The beneficial therapeutic properties of those producible according to the invention Connections go z. B. from the following experiments: Anesthetized cats were equal amounts of p-oxyphenylethanolmethylamine under the same test conditions tartrate ("Sympatol"), p-oxyphenylethanolamine hydrochloride and p-oxyphenylethanolamine-ß-camphor sulfonate administered. It was found that on the basis of those contained in these salts Amounts of ethanol base not only the p-oxyphenylethanolamine hydrochloride the "Sympatol" is significantly superior in terms of blood pressure effect, but also that the p-Oxyphenylethanolamine-fi-camphor sulfonate about 70 01o more effective on blood pressure is as a corresponding amount of the p-oxyphenylethanolamine hydrochloride. Sodium camphor sulfonate, which was also applied in an amount equal to that in p-Oxyphenyläthanolamin-fi-camphorsullonat existing, exerted no blood pressure effect under the same test conditions the end.

The use of the compounds which can be prepared according to the invention is made possible thus the reduction of the therapeutically required doses and thus leads at the same time to a reduction in the toxic effect of the compounds used.
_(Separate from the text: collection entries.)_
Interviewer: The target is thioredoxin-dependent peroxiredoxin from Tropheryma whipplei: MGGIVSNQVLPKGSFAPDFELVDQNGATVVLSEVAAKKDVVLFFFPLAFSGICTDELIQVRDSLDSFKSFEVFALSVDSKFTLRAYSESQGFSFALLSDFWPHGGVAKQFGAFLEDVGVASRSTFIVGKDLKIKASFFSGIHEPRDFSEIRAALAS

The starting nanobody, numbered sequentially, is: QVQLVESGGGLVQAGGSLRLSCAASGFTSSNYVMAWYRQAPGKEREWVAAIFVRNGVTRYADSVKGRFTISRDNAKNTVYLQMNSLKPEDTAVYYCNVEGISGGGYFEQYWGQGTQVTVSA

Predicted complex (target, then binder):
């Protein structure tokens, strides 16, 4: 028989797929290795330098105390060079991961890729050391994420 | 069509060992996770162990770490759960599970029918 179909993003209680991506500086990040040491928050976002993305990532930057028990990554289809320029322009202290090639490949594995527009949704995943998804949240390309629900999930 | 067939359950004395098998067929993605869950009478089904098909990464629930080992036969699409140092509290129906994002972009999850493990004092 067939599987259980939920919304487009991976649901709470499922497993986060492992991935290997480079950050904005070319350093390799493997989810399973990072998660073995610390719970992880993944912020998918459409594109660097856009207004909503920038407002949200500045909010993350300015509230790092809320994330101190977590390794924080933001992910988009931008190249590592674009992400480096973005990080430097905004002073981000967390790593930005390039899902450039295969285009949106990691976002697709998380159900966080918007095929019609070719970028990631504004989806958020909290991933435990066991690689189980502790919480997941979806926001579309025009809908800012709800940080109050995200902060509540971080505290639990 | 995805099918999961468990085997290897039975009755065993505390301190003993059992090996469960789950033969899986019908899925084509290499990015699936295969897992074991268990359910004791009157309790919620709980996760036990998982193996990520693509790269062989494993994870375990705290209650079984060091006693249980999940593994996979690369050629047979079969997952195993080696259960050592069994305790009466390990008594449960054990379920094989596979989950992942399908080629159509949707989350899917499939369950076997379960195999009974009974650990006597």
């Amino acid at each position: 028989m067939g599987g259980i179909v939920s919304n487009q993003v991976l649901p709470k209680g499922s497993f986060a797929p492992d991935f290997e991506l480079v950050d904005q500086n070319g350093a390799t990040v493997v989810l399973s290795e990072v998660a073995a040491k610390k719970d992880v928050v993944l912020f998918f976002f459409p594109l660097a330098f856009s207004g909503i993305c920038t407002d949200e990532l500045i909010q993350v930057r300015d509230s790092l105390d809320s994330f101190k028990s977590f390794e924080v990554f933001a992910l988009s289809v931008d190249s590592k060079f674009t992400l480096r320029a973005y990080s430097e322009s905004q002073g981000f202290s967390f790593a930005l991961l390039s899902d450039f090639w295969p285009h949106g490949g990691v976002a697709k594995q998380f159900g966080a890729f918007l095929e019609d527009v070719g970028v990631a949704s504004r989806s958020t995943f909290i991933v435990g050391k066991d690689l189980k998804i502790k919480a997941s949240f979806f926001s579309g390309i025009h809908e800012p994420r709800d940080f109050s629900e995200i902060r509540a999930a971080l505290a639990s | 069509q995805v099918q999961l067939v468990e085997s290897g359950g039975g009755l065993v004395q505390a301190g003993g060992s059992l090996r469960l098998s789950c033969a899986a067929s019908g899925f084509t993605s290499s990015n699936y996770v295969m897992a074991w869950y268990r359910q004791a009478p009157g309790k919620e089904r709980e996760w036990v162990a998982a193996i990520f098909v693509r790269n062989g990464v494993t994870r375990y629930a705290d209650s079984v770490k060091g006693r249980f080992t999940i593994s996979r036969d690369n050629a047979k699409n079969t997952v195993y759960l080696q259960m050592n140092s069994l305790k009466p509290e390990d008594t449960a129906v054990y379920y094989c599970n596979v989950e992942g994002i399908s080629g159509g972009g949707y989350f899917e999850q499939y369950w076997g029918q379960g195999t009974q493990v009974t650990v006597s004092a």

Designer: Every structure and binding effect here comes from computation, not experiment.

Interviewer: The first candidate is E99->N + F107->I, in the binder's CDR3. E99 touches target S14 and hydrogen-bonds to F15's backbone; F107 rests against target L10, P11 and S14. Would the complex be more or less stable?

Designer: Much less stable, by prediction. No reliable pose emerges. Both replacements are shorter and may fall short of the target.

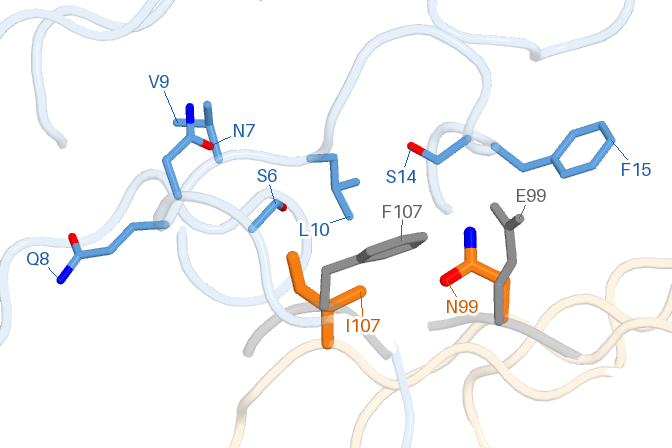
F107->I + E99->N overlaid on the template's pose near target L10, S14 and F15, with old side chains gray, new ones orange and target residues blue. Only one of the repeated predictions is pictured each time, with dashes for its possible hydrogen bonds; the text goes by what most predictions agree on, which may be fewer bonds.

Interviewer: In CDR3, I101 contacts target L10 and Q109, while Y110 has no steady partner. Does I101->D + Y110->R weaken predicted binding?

The method of the invention is illustrated by the following example.

Example 38.3 p-Oxyphenylaminomethylketone-dl-β-camphorsulfonate, obtained from its components in boiling isopropanol or equivalent by reaction Amounts of the sodium salt of di-fl-camphorsulfonic acid and p-oxyphenylaminomethyl ketone hydrochloride in hot absolute alcohol with vigorous stirring, allowing the reaction mixture to stand overnight in the refrigerator and concentrating the filtrate, are in aqueous solution in shaken in a hydrogen atmosphere in the presence of a catalyst which z. B. 0.3 g of palladium precipitated on finely divided charcoal contains until one Two hydrogen atoms per molecule of the starting compound have been taken up. Highly active nickel or other suitable finely divided nickel can also be used instead of palladium Metals are used.

After the hydrogenation, the catalyst is filtered off and the filtrate concentrated to a small volume in vacuo. Colorless crystals of dl-p-oxyphenylethanolamine-dl-p-camphor sulfonate are obtained, which are obtained in pure form after a single dissolution from hot absolute alcohol will. Melting point: 170 to 17 "C.

PATENT CLAIM: I. Process for the preparation of camphor sulfonates aromatic alkanolamines, characterized in that monooxyphenylaminoalkyl ketones Reacts in a known manner in suitable solvents with camphorsulfonic acids and the resulting monooxyphenylaminoalkyl ketone camphor sulfonates, especially in aqueous Solution, hydrogenated in a known manner with hydrogen in the presence of a catalyst.

Claims (1)

2. The method according to claim I, characterized in that as Camphorsulfonic acid a-, ß- or s-camphorsulfonic acids used. Documents considered: German Patent No. 543 529; Chem. Abstracts, Vol. 3I, 1937, Col. 405I to 4052.